Rambo: The Videogame

Come primo posto nei flop di febbraio forse è anche scontato. Rambo: The Videogame cade rovinosamente con tutto il peso di Silvester Stallone addosso. In un bel frullato di generi (sparatutto, action, stealth) Reef Entertainment non è riuscita a creare una sceneggiatura in grado di legare tutti gli eventi, realizzando in maniera superficiale anche il comparto tecnico. La media del gioco in versione PC è di 38, mentre quella console preferiamo non linkarvela neanche? La nostra valutazione, infine, non arriva neppure al 30/100.

Zombeer

Per il titolo Moonbite-Padaone, il secondo posto tra i flop di febbraio è causato dalla grande confusione di gameplay e storia.
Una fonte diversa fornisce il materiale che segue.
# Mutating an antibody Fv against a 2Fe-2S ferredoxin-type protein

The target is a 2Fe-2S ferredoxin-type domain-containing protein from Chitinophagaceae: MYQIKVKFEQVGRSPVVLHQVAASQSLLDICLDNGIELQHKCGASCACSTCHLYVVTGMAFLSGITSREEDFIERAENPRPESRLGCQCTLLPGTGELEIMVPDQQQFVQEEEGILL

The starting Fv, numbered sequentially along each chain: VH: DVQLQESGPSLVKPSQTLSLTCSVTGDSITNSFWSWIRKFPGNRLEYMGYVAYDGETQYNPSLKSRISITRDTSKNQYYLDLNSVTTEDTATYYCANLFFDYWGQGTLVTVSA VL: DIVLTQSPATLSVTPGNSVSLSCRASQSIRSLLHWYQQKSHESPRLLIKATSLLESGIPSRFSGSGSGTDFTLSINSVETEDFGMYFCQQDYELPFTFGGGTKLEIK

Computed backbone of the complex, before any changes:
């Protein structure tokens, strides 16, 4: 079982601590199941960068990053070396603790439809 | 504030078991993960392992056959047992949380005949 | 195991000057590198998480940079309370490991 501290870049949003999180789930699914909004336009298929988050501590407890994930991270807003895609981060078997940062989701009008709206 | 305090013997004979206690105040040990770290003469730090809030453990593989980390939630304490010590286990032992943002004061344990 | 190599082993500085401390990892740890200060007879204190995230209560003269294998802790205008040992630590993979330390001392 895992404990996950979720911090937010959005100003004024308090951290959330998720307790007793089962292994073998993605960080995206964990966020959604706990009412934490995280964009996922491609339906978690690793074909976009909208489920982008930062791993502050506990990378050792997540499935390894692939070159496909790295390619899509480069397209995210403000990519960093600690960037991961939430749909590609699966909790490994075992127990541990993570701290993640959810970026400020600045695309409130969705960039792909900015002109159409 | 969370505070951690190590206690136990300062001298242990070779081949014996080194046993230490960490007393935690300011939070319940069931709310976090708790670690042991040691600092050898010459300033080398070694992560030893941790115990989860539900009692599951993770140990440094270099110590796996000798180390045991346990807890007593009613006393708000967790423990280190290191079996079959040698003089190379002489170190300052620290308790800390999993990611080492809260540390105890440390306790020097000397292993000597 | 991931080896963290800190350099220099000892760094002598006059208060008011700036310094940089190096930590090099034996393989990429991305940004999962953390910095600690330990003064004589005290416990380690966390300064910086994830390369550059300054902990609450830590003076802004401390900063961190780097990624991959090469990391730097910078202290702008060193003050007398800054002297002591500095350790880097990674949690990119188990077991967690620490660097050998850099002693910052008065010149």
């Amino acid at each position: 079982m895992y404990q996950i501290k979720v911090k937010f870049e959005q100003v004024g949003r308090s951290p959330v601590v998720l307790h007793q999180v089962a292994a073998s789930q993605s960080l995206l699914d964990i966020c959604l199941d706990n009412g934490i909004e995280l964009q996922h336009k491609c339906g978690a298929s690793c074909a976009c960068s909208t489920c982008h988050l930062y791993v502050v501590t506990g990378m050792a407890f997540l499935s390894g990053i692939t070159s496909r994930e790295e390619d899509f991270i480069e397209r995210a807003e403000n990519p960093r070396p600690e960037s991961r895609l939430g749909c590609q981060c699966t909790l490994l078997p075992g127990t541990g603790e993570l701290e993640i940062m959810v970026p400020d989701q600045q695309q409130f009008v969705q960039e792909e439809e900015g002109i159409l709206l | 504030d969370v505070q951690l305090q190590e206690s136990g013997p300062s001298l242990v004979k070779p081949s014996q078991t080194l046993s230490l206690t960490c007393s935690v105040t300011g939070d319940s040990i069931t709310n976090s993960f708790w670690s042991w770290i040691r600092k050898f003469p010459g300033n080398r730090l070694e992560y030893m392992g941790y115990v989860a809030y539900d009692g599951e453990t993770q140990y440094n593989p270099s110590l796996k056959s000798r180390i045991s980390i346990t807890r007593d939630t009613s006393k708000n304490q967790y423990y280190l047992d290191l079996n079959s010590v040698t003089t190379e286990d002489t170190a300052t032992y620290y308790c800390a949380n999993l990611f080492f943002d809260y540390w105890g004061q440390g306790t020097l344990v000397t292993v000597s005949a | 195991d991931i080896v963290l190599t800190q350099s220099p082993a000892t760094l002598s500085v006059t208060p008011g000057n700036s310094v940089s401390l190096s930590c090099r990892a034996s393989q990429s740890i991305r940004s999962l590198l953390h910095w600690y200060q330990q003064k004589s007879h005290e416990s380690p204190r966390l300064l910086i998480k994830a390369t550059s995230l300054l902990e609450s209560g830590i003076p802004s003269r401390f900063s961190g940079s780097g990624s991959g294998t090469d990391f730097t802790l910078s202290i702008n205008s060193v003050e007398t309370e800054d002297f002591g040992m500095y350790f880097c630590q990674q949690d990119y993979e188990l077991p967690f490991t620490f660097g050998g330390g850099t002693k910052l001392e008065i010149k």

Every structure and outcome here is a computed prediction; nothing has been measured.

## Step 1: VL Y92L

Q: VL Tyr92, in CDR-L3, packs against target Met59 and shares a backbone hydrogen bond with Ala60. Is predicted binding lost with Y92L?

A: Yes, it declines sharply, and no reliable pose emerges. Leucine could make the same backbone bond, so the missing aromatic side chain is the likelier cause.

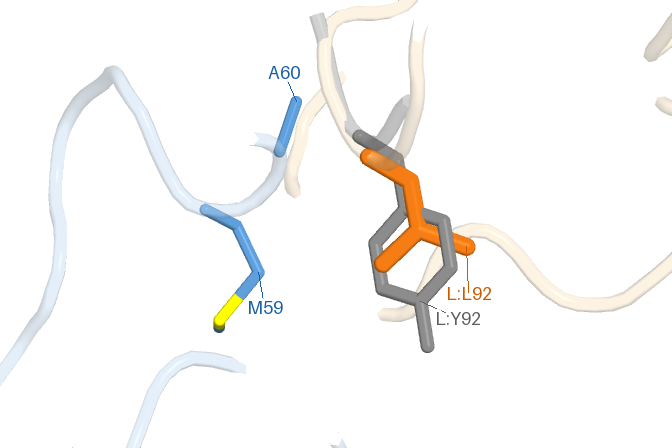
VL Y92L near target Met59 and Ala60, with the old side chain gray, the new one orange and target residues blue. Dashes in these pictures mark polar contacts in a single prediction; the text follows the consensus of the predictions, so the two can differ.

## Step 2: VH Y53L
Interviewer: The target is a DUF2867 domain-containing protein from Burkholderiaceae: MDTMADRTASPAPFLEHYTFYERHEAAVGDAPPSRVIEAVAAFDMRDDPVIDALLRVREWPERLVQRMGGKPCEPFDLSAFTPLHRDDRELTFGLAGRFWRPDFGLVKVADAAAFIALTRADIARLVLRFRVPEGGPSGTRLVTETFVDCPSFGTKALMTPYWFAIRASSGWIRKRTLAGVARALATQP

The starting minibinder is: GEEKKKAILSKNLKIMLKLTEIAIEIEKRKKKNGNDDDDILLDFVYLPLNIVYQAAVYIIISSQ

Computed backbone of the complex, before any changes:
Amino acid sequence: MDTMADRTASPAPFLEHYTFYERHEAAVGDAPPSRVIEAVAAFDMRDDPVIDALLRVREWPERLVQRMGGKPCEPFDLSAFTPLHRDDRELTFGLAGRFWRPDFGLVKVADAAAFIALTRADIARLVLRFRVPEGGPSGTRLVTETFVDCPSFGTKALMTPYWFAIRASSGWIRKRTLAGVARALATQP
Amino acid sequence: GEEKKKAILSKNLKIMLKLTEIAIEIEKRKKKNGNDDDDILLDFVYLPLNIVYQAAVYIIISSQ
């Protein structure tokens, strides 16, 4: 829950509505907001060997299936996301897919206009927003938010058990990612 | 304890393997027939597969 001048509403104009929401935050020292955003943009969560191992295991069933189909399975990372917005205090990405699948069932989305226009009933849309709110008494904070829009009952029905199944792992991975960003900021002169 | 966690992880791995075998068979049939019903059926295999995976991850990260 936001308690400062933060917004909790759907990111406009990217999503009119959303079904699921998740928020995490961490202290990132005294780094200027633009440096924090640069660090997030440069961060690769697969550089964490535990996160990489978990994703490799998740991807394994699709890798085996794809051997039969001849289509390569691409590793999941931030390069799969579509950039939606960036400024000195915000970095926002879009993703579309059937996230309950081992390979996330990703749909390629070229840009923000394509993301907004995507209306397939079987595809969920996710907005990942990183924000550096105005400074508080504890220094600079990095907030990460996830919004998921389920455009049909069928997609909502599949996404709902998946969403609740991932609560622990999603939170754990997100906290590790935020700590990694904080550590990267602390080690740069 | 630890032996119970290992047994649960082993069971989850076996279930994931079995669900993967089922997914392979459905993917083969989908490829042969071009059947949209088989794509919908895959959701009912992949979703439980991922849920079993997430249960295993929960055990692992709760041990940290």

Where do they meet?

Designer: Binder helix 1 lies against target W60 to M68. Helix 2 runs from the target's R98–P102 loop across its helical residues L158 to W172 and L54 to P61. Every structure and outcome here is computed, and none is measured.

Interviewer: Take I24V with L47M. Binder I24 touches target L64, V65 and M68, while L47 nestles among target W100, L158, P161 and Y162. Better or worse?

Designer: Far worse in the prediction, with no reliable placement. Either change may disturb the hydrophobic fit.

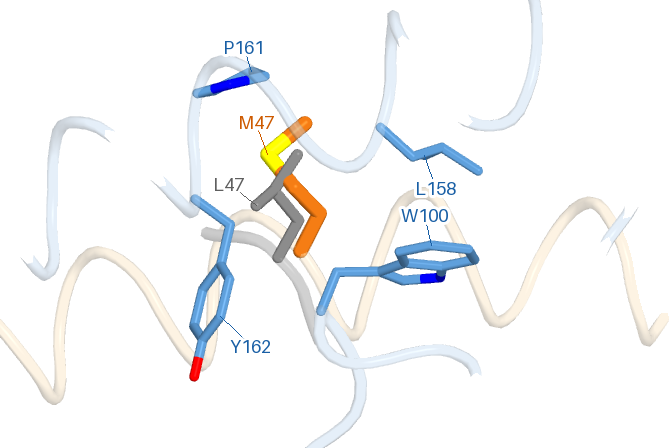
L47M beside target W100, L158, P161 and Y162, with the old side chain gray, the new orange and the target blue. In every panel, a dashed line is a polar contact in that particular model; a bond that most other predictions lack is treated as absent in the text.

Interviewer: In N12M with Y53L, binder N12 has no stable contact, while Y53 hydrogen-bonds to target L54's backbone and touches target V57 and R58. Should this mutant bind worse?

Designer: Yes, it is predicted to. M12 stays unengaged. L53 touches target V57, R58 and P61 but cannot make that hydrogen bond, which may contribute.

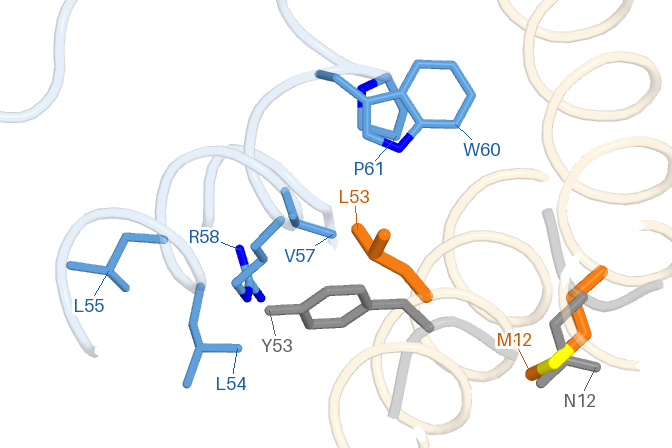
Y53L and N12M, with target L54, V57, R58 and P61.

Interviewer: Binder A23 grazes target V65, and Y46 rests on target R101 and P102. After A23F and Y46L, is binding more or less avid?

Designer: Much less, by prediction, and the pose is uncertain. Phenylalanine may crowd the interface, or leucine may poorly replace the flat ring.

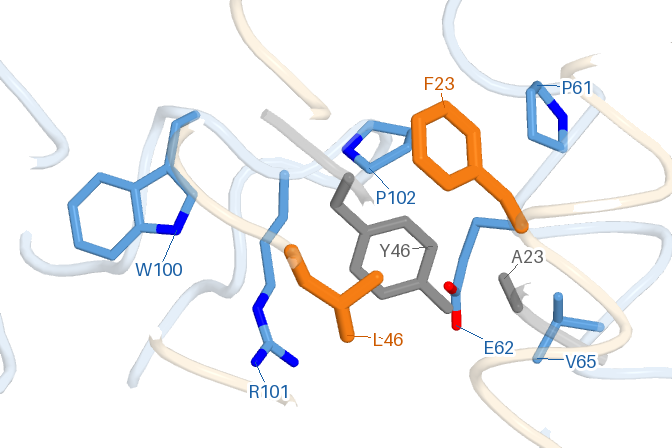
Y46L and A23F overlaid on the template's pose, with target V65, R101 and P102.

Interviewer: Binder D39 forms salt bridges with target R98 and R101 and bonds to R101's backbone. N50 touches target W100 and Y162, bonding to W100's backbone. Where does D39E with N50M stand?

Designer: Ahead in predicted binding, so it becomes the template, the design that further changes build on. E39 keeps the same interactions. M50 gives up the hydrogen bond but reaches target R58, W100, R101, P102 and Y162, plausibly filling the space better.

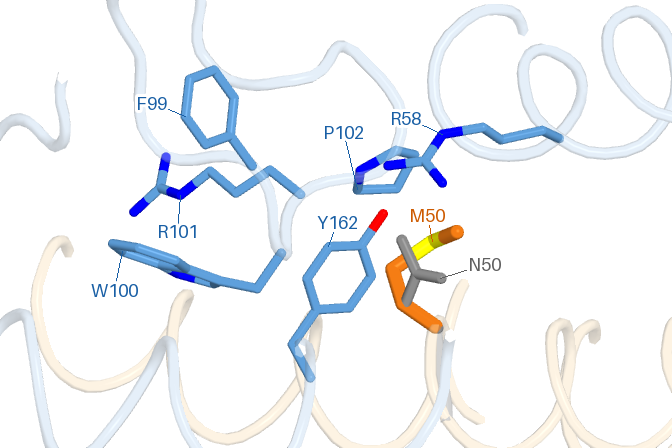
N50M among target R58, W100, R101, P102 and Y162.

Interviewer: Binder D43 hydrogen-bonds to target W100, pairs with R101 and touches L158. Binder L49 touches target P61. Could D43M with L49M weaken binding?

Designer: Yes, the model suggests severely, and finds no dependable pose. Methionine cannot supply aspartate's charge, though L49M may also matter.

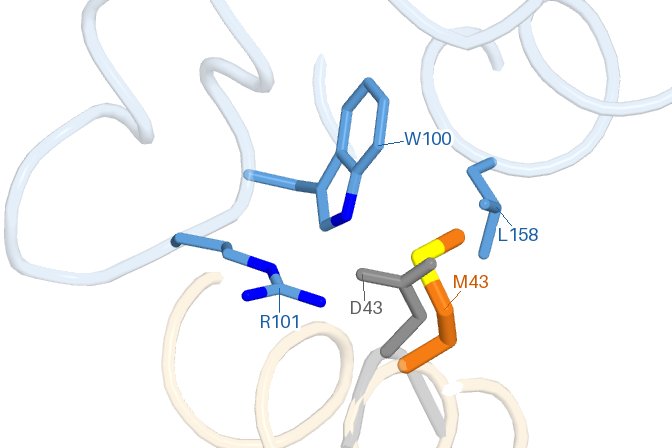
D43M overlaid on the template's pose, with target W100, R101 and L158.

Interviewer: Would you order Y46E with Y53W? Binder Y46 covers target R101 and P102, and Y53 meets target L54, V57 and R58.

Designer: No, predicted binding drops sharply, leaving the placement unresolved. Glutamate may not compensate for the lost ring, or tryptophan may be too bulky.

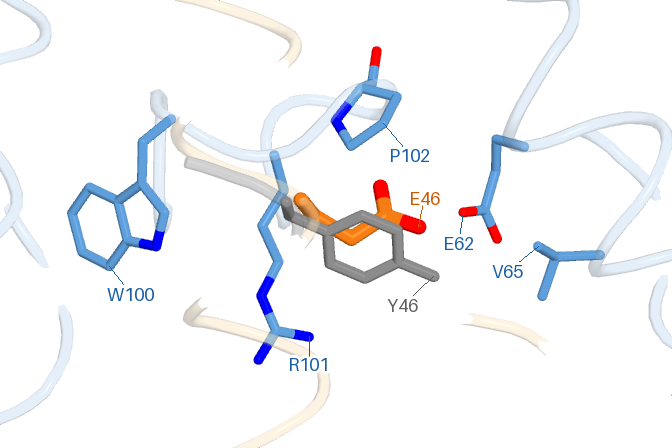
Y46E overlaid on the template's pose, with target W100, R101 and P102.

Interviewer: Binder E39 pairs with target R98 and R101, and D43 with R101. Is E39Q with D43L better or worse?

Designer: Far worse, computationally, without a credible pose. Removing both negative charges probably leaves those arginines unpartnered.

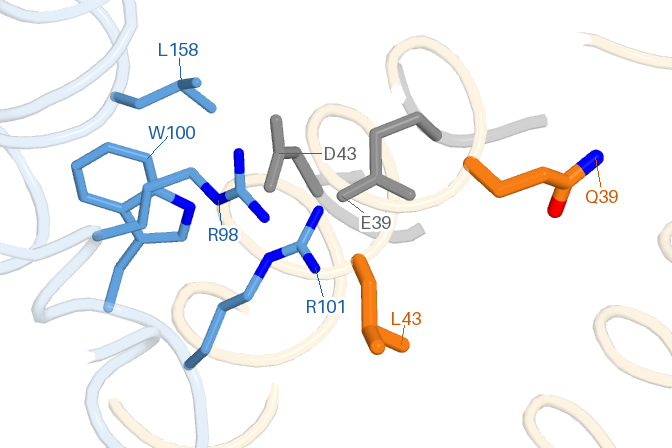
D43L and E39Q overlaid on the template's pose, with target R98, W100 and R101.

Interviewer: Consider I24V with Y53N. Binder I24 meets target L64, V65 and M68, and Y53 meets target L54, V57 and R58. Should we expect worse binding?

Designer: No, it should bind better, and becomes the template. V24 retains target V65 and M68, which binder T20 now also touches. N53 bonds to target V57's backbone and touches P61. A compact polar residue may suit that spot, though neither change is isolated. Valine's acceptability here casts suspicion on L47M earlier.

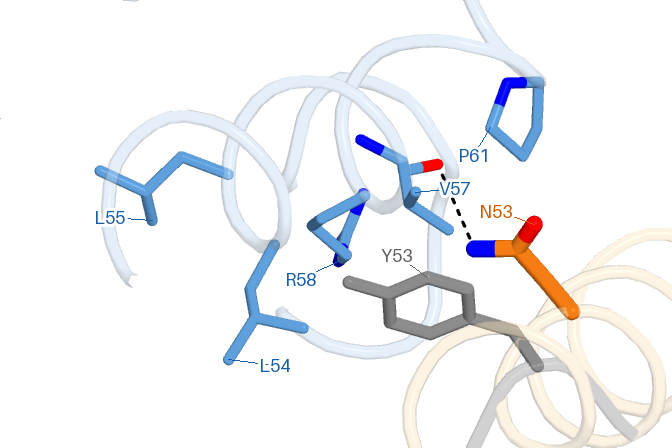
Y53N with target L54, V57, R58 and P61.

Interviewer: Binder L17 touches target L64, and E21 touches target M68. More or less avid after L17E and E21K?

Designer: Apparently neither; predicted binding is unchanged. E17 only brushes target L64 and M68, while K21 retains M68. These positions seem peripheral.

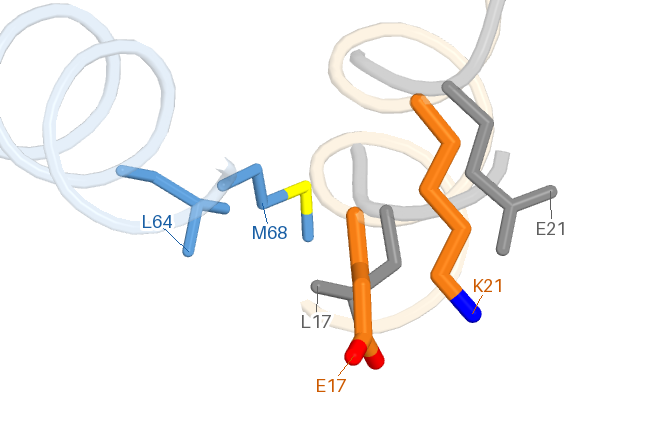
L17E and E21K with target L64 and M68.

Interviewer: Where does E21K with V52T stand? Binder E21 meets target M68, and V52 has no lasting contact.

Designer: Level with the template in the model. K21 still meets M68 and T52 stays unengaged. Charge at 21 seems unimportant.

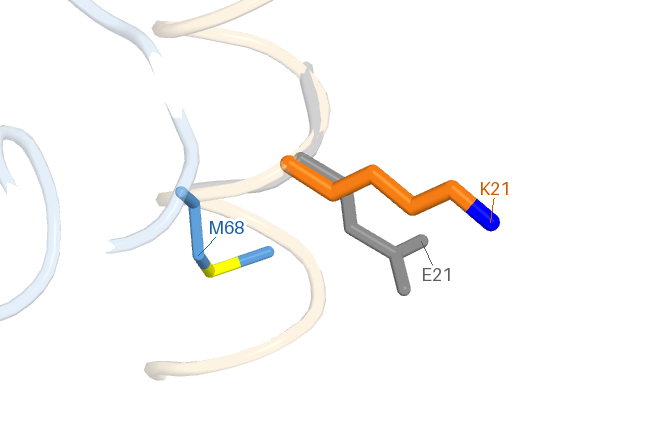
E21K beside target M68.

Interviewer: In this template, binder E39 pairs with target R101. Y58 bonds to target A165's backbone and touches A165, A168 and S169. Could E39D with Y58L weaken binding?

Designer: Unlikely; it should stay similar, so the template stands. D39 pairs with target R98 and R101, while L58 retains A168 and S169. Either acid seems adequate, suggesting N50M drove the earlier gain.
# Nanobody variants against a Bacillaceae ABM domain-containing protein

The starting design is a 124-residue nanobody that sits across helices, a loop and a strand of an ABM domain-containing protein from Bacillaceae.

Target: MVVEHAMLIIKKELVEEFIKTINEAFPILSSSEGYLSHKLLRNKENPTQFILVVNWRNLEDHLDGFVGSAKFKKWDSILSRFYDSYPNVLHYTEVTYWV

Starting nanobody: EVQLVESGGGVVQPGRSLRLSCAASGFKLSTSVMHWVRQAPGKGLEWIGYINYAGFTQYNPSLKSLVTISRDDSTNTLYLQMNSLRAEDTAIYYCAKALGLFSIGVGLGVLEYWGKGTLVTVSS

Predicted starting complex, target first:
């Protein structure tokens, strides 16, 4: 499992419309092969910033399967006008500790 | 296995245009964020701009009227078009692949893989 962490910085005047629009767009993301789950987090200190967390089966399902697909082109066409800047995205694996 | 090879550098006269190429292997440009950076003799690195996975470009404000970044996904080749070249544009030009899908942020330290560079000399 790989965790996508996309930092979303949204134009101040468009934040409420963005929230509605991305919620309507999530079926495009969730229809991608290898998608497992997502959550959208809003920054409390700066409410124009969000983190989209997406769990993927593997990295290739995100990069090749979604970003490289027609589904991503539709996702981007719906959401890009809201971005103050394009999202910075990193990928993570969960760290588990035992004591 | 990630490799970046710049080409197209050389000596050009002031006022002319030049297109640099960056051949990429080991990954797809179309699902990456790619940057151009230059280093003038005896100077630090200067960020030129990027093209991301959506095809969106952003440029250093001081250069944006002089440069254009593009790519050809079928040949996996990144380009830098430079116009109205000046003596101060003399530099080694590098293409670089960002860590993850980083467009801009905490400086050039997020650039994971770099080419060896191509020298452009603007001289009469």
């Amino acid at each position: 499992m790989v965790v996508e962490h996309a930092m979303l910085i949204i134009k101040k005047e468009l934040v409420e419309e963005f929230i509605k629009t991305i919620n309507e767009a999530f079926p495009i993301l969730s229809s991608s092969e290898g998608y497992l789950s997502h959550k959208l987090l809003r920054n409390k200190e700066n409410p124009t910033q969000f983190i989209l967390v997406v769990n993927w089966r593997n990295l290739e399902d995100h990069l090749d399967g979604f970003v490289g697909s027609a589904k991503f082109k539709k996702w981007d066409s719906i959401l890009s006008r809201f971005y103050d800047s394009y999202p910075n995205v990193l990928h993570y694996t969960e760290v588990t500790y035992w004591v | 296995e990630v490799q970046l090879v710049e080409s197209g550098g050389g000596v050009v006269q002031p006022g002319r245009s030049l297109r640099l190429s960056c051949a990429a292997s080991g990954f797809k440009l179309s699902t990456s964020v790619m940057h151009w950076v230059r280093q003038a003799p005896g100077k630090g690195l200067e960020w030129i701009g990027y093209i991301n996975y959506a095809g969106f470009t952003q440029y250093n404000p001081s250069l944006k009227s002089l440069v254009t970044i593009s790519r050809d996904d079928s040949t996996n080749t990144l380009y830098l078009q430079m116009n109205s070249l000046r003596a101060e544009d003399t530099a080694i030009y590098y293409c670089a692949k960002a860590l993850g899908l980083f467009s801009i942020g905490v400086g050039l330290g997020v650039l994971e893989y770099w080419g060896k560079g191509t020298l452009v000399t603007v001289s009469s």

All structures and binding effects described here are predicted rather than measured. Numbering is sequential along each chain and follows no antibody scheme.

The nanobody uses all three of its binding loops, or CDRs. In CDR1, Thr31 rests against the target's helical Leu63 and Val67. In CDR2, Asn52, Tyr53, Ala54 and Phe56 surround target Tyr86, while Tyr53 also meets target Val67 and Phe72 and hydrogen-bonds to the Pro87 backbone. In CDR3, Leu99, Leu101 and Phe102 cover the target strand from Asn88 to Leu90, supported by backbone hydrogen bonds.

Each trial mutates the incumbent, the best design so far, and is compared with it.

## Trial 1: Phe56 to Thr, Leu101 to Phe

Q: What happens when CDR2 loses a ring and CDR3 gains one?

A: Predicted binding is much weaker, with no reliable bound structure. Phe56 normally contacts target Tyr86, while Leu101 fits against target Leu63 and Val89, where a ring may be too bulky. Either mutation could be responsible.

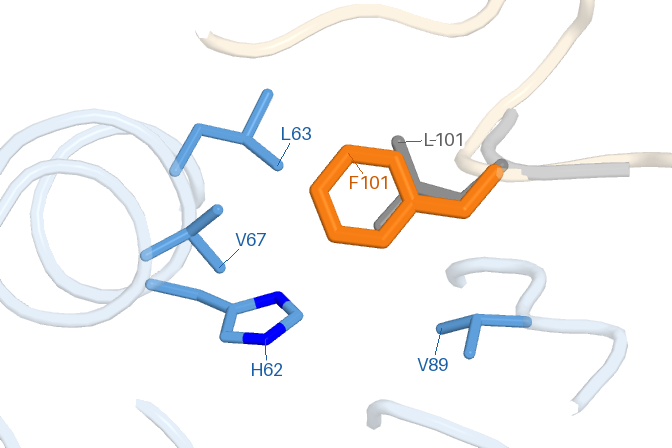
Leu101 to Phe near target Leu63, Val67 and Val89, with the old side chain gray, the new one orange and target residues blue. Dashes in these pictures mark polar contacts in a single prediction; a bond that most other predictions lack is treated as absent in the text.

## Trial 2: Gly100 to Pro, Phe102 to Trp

La nostra redazione lo ha valutato con un 50/100, tenendo conto del tempo di sviluppo, degli sforzi e delle idee, ma altri sono stati ancor più critici nei confronti di quest’ultimo videogame incentrato su morti che camminano. Il survival dall’oltretomba ha stancato, oppure è semplicemente un gioco realizzato male? La prima non sappiamo, la seconda di sicuro.

Thief

Conclude la nostra analisi dei flop lo stealth Eidos che, dopo aver vissuto intense campagne di marketing, non va oltre la media del 70 per la critica internazionale. Per Cyberludus, invece, siamo la valutazione è leggermente più alta, ma in linea con la critica internazionale. Ormai i voti vengono presi troppo sul serio e, tutto sommato, 70 non è una cattiva valutazione; tuttavia scommettiamo che Square-Enix, produttore del gioco, abbia puntato a una media ben più alta per il ritorno di Garrett.